The above function call instantiates the different decision variables, constraints, and objective function expressions from the input data. It can be seen that we also keep track of the time required to build the model. Follwoing this, the solve_model function makes the call to the solver and return the results as well as the solve time.

EP, solve_time = solve_model(EP, mysetup)
myinputs["solve_time"] = solve_time # Store the model solve time in myinputs

For writing the results, we invoke the following function:

outputs_path = get_default_output_folder(case)
elapsed_time = @elapsed outputs_path = write_outputs(EP, outputs_path, mysetup, myinputs)

The call to the writeoutputs() function in turn calls a series of functions (writecapacity, write_power etc.) each of which querries the respective decision variables and creates dataframes, eventually outputting the results to separate CSV files.

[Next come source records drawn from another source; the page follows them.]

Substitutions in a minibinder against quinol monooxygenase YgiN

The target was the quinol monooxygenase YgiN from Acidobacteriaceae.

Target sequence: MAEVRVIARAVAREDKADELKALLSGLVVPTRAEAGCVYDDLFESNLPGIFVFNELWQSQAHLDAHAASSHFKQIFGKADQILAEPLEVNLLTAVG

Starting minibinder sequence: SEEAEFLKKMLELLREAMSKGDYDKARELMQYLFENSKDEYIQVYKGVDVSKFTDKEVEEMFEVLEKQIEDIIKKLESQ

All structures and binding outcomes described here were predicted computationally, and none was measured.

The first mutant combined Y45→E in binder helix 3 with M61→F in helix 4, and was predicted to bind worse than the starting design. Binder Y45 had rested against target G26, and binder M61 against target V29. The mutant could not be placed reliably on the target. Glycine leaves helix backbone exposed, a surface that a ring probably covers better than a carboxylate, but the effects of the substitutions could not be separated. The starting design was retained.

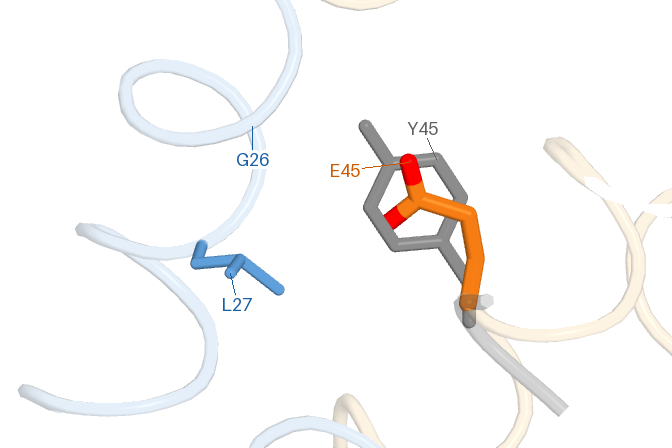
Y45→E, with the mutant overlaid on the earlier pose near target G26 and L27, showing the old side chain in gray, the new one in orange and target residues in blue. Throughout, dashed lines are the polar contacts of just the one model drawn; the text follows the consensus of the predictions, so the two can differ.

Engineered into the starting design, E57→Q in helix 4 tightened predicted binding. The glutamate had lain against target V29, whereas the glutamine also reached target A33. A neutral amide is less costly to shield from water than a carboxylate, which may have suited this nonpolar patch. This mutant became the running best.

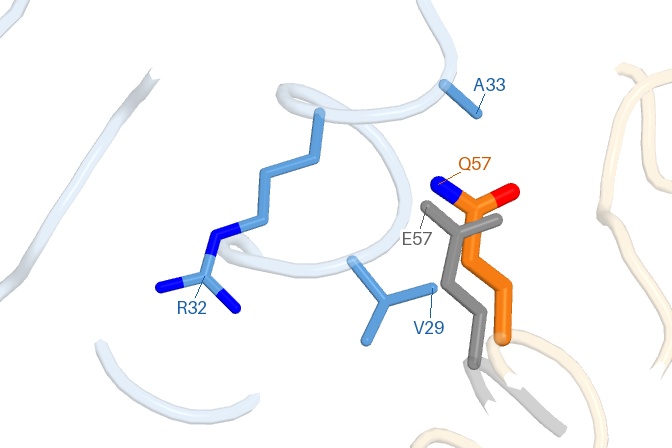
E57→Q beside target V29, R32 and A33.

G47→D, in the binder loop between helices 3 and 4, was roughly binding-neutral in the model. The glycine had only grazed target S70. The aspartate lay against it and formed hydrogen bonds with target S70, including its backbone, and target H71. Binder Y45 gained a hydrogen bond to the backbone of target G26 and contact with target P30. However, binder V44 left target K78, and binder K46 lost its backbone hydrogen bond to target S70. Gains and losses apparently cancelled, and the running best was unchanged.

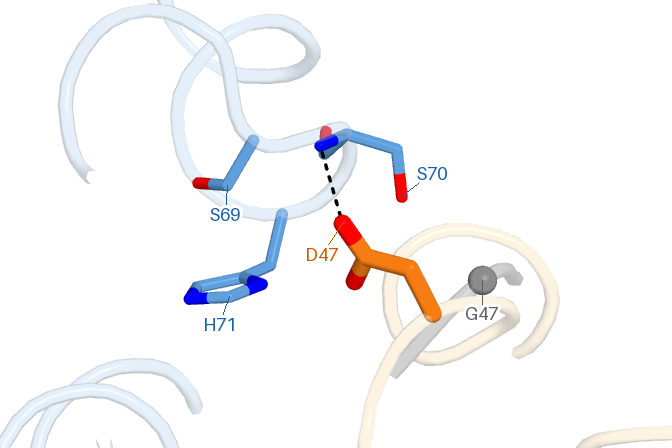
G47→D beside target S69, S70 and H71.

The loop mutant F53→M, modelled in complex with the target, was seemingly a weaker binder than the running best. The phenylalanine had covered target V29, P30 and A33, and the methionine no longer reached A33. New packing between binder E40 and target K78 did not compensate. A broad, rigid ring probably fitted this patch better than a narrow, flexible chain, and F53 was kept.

Single and Multi-stage investment planning

In addition to the standard single-stage planning mode, in which the produces a single snapshot of the minimum-cost generation capacity mix to meet demand at least cost under some pre-specified future conditions, recent improvements in the GenX source code (part of v0.3 release) enable its use for studying long-term evolution of the power system across multiple investment stages. GenX can be used to study multi-stage power system planning in the following two ways:

  • The user can formulate and solve a deterministic multi-stage planning problem with perfect foresight i.e. demand, cost, and policy assumptions about all stages are known and exploited to determine the least-cost investment trajectory for the entire period. The solution relies on exploiting the decomposable nature of the multi-stage problem via the implementation of the dual dynamic programming algorithm, described in Lara et al. 2018 here.

  • The user can formulate a sequential, myopic multi-stage planning problem, where the model solves a sequence of single-stage investment planning problems wherein investment decisions in each stage are individually optimized to meet demand given assumptions for the current planning stage and with investment decisions from previous stages treated as inputs for the current stage. We refer to this as "myopic" (or shortsighted) mode since the solution does not account for information about future stages in determining investments for a given stage. This version is generally more computationally efficient than the deterministic multi-stage expansion with perfect foresight mode.